Internal validity is the extent to which the design and conduct of the study are likely to avoid systematic errors [54]. The protocol of Figure 6 guided us in avoiding this threat.

External validity refers to the degree of applicability, outside of this study, of the observed results [54]. We can say that the more the retrieved studies were published in relevant peer-reviewed venues, the more our findings are applicable. To address this threat, we queried the Scopus scientific repository.

Conclusion validity refers to threats that can impact the reliability of the conclusions. In this regard, a potential threat might be caused by an incorrect interpretation of the results described in the collected papers. To mitigate this threat, all the articles returned by the Scopus engine were reviewed by all the authors and no decision was taken individually, but collectively.

6. Conclusions

This paper provides an extensive survey of the extant literature about AIoT-based smart LSs. From the analysis, we know the following:

• the penetration of the AIoT in the lighting domain is still in an infancy stage;
• the top three investigated topics are, in decreasing order, Energy efficiency, Human activity recognition, and Personalized service provision;
• the top three application domains are Smart home/building, Smart healthcare, and Smart city;
• the Supervised ML methods are the most investigated, followed by the DL methods, then the Ensemble learning methods;
• the Cloud-only computing paradigm is largely the most adopted one. We found that just 7 works (out of 26) included in the SLR propose AIoT-based smart LSs leveraging an actual cooperation between the cloud and the edge, so they promote EdgeML.
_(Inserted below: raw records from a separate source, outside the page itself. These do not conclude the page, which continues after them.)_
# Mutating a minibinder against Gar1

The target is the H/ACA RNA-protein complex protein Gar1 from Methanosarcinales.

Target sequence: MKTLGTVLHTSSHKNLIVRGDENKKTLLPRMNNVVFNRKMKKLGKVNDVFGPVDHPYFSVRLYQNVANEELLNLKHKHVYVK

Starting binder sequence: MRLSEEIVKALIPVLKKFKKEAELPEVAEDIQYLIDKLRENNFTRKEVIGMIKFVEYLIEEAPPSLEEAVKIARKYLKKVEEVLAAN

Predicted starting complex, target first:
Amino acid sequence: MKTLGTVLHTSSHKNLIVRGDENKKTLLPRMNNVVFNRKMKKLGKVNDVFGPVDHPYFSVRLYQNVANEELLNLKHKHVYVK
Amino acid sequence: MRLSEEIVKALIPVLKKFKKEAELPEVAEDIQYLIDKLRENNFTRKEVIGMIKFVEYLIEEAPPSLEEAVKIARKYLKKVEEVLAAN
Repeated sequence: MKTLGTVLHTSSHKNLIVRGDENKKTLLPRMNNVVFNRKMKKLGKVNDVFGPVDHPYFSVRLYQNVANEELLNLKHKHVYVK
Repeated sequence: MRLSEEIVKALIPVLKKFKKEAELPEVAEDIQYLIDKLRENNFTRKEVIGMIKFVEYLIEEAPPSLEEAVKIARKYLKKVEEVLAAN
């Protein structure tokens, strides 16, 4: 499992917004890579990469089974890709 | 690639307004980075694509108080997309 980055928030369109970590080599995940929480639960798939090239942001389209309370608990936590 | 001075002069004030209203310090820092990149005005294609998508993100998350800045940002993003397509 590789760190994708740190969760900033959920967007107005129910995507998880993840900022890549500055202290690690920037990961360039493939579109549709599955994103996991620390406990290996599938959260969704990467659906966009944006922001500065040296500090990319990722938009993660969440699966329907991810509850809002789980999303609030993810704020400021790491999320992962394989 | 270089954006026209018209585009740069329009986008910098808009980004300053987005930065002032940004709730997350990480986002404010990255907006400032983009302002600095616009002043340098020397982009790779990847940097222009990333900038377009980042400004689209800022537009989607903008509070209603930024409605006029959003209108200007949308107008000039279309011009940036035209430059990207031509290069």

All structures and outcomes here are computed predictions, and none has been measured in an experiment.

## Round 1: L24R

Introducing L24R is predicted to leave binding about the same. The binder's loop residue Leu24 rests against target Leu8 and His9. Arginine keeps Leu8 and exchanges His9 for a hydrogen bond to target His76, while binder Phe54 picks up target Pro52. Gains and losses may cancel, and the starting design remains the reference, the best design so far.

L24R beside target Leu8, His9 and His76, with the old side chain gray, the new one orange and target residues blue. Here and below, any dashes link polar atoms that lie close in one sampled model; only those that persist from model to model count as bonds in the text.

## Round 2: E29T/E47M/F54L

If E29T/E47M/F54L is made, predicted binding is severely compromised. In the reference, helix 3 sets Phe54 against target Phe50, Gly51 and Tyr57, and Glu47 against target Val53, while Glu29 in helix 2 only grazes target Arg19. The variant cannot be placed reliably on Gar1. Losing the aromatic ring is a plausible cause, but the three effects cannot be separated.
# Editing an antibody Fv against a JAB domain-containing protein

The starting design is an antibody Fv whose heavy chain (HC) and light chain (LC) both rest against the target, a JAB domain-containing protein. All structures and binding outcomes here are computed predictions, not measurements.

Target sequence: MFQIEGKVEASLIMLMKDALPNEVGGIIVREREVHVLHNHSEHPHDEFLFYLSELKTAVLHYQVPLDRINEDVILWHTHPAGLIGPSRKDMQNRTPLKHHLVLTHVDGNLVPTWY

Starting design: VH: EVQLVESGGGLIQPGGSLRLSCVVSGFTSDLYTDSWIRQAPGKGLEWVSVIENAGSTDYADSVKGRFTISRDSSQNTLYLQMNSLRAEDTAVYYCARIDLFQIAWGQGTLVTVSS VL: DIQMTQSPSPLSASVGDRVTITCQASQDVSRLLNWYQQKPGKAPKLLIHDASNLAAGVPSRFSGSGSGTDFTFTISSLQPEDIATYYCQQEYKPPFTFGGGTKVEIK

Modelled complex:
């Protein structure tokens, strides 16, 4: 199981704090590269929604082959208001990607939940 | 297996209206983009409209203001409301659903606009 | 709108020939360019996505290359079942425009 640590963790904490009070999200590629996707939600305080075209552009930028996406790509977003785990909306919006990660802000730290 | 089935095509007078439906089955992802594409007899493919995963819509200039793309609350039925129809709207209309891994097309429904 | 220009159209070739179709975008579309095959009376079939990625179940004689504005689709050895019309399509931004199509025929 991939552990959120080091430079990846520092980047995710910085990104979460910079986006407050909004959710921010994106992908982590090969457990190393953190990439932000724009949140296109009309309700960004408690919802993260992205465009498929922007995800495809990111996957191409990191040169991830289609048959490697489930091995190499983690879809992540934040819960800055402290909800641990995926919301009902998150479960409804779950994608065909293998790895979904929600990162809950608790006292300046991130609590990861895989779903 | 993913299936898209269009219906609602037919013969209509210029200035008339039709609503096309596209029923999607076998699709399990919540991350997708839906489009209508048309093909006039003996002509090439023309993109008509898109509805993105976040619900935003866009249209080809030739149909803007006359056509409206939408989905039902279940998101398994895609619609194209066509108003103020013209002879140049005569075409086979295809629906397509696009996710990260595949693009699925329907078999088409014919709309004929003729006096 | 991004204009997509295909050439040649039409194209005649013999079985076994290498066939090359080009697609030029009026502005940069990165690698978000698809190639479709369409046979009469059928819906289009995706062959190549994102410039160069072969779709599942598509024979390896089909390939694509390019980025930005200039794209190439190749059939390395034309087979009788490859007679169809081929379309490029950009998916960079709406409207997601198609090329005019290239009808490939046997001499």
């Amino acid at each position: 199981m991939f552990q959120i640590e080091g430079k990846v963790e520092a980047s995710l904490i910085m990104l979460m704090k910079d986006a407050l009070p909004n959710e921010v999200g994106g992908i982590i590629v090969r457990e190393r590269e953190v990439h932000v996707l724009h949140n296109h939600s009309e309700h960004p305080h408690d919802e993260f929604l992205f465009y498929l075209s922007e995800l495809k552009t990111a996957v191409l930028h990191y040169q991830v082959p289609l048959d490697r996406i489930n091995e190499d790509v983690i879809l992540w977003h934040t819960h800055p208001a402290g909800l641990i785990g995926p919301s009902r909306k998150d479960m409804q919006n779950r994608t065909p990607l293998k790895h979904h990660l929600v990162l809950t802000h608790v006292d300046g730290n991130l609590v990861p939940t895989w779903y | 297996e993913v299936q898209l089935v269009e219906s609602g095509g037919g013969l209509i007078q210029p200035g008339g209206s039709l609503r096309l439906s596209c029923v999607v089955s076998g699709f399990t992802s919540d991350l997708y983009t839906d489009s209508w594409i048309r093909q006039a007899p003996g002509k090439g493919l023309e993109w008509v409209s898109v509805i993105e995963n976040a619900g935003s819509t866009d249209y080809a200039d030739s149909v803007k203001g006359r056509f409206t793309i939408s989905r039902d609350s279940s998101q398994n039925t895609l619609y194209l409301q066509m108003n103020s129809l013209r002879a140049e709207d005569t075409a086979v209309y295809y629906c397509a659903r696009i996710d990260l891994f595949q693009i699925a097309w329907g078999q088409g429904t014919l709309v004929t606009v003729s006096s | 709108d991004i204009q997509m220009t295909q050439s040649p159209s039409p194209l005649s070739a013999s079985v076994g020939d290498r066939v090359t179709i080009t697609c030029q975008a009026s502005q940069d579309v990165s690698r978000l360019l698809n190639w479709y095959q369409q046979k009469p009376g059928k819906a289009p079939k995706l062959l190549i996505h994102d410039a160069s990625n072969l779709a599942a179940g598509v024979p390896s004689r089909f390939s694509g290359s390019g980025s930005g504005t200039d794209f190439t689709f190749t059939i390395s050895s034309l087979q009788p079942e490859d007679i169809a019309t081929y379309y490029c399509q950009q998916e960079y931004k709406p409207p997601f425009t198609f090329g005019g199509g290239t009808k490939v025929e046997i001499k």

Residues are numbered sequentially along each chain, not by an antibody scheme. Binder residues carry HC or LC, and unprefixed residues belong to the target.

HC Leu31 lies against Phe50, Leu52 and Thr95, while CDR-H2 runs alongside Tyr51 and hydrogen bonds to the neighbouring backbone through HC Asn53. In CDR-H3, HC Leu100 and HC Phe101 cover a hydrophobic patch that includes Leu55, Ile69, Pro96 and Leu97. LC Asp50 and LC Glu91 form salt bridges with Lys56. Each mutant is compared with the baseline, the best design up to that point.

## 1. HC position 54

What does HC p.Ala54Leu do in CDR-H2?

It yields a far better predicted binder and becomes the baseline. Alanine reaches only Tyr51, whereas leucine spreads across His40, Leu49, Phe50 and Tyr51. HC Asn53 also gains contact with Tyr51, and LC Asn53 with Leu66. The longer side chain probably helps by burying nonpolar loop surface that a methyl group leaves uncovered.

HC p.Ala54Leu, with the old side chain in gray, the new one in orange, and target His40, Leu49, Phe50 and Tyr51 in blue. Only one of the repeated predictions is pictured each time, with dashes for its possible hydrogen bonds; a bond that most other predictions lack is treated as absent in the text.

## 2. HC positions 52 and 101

About the future research necessary to promote the EdgeML paradigm in the LSs domain, it should focuses, primarily, on methods suitable for: (a) supporting predictive maintenance, (b) protecting the personal data of the users of these systems, (c) generating high-quality and trustable open-real-world datasets necessary to training ML models, (d) raising the level of protection of these systems against cyber-attacks, (e) promoting the adoption of TinyML-based architectures, (f) reducing the size of ML models without reducing their accuracy, (g) being deployed on a federated learning architecture.